■ Assignment ■
Retype the material exactly, ending with the line containing "Starting design, a".
::: Provided material :::
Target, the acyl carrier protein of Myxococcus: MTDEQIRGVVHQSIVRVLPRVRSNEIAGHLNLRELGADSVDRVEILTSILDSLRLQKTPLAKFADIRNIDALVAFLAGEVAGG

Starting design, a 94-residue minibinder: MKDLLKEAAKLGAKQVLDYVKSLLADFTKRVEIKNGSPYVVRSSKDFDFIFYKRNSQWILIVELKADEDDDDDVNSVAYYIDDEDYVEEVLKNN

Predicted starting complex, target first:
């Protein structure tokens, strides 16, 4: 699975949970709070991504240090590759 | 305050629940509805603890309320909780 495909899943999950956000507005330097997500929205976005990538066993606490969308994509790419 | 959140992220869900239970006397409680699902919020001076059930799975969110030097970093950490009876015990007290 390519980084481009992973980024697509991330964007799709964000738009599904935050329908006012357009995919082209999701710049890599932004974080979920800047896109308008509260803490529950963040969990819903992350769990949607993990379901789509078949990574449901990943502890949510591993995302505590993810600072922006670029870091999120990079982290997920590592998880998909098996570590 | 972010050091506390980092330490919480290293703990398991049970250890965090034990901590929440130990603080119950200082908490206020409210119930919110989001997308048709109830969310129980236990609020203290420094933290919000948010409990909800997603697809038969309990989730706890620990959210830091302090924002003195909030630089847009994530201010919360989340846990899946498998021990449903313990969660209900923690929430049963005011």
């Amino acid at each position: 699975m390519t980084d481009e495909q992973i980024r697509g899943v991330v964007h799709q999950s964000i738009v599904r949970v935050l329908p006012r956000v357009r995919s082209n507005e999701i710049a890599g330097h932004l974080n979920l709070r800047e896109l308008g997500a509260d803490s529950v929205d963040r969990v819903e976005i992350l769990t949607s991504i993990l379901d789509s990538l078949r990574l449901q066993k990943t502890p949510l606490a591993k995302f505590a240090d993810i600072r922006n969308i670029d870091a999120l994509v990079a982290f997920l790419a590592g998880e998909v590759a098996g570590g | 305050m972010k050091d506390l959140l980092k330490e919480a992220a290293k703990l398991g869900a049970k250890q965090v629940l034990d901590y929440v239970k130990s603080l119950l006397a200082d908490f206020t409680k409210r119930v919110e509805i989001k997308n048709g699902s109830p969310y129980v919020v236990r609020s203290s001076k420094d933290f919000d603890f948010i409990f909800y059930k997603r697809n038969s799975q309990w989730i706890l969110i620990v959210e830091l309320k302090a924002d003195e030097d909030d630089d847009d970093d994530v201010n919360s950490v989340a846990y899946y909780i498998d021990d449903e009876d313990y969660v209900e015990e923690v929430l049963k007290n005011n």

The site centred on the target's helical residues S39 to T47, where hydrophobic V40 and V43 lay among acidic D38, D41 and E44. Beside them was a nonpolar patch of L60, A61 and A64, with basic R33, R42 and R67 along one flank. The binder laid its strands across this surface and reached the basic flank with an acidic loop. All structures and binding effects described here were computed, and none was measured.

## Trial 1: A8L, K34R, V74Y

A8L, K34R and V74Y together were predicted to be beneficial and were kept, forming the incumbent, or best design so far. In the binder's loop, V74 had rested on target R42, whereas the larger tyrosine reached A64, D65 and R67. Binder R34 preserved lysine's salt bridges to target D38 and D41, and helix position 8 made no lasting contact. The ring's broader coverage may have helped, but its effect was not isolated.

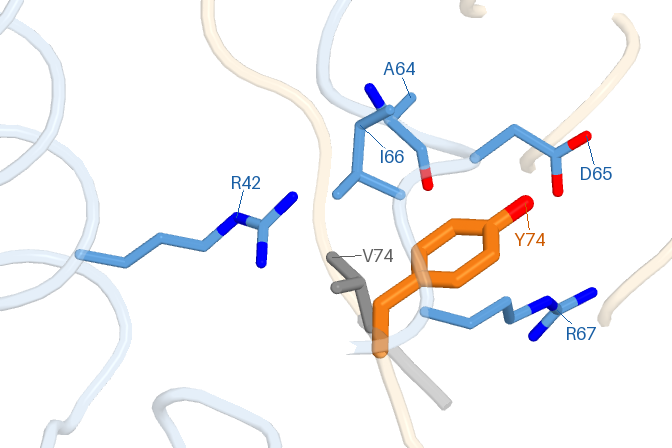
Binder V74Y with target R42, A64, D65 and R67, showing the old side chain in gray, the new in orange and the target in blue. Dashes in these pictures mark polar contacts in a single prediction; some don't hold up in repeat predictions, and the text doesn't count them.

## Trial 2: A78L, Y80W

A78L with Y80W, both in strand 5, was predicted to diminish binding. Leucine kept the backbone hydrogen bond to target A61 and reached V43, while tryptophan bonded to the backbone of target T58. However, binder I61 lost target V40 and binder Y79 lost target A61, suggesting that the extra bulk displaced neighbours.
:::
■ Output for this task ■
Target, the acyl carrier protein of Myxococcus: MTDEQIRGVVHQSIVRVLPRVRSNEIAGHLNLRELGADSVDRVEILTSILDSLRLQKTPLAKFADIRNIDALVAFLAGEVAGG

Starting design, a 94-residue minibinder: MKDLLKEAAKLGAKQVLDYVKSLLADFTKRVEIKNGSPYVVRSSKDFDFIFYKRNSQWILIVELKADEDDDDDVNSVAYYIDDEDYVEEVLKNN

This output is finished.